Daniel Ellsberg tuvo a su cargo la
redacción de un capítulo del informe y cuando tiempo después conoció la
totalidad del documento, se convenció de que era su deber hacer público ese
testimonio de décadas de mentiras, errores, decepciones y carnicerías del
gobierno de su país. A finales de marzo de 1971, entregó una copia a un
periodista del New York Times a quien había conocido en
Vietnam.
Durante 17 días -del
domingo 13 al miércoles 30 de junio- el futuro de las relaciones entre la prensa
y el Estado en los EUA se mantuvo en la incertidumbre.
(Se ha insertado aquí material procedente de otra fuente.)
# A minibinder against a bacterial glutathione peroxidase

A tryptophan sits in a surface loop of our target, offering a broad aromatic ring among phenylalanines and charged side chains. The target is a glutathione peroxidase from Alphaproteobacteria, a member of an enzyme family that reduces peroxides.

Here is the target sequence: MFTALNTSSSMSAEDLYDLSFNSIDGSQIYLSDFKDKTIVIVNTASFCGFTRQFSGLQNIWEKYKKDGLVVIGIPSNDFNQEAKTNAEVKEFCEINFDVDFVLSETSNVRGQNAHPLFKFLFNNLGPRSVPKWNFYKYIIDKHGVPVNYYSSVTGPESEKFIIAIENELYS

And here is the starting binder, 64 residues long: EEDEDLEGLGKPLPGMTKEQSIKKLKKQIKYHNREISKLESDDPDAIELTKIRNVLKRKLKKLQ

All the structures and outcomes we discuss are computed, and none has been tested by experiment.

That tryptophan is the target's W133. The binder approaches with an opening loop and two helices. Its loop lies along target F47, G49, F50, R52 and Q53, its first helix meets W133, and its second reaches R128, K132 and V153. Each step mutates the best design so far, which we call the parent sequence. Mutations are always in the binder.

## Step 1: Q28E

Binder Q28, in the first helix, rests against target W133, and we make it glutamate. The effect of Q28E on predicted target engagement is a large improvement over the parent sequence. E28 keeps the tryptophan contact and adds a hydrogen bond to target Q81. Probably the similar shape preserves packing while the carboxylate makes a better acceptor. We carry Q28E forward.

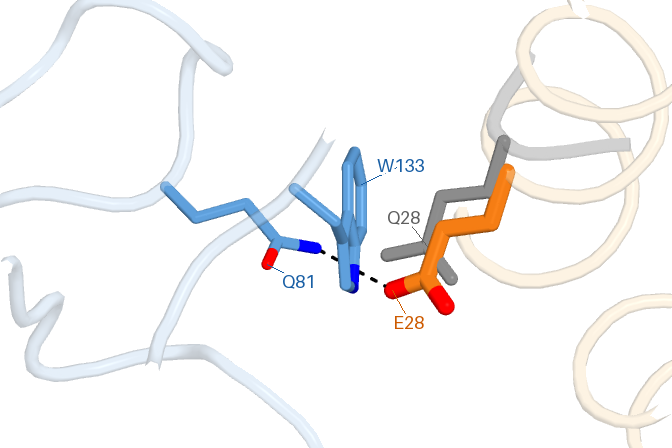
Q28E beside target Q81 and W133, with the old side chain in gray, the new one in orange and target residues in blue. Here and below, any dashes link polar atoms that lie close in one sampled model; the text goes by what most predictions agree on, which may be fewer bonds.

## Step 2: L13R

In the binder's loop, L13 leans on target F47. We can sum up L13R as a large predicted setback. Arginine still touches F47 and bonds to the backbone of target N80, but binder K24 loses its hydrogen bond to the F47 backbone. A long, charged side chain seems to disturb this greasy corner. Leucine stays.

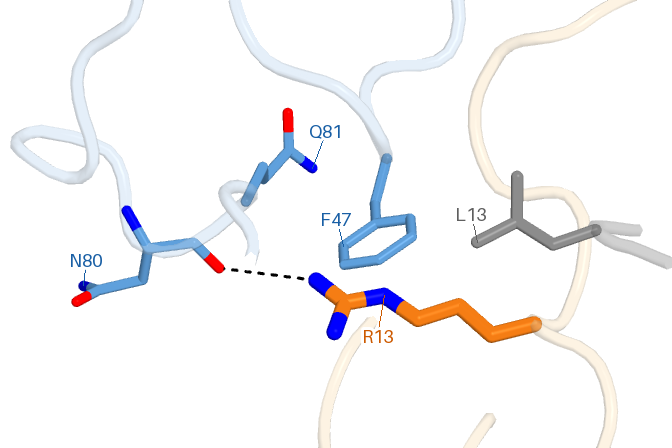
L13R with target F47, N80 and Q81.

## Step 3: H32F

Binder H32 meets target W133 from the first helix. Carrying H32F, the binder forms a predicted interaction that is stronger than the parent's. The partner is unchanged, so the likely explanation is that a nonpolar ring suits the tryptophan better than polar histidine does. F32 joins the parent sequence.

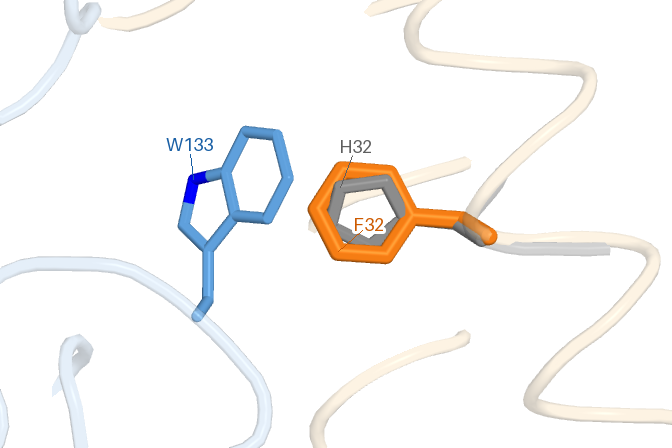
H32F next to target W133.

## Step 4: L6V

Por la tarde de este
último día la Suprema Corte de Justicia desestimó, en votación de 6 a 3, los
alegatos del gobierno de que la publicación del expediente fuera perjudicial
para la seguridad nacional del país, declaró injustificado el embargo
precautorio y autorizó al Times a publicar la serie. Esta decisión sería
pivotal para el equilibrio futuro entre la legítima necesidad del gobierno de
recurrir a la secrecía en tiempos de guerra y la legítima necesidad de la
comunidad de enterarse de las acciones de su
gobierno.
Molcajete…
Años
después, en sus memorias, Ben Bradlee recordaría así el episodio Watergate: “Un
periódico que se mantuvo firme ante cargos de traición. Un periódico que no
vaciló al ser acusado por el Presidente, por la Suprema Corte, por el Procurador
General y por un insignificante Subprocurador. Un periódico que mantuvo la
frente en alto, comprometido firmemente con sus principios”. Y sobre los
protagonistas de la saga: “Richard
Nixon fue deshonrado y destruido, relegado a su muy particular infierno,
obligado a renunciar para evitar el desafuero y sin nadie a quien culpar salvo a
sí mismo. Los fanáticos –Charles Colson, John Ehrlichman, H. R. Haldeman, Howard
Hunt y Gordon Liddy- cayeron en desgracia y en prisión, acabados por su idea de
que estaban por encima de la ley y por la arrogancia que compartían con Nixon.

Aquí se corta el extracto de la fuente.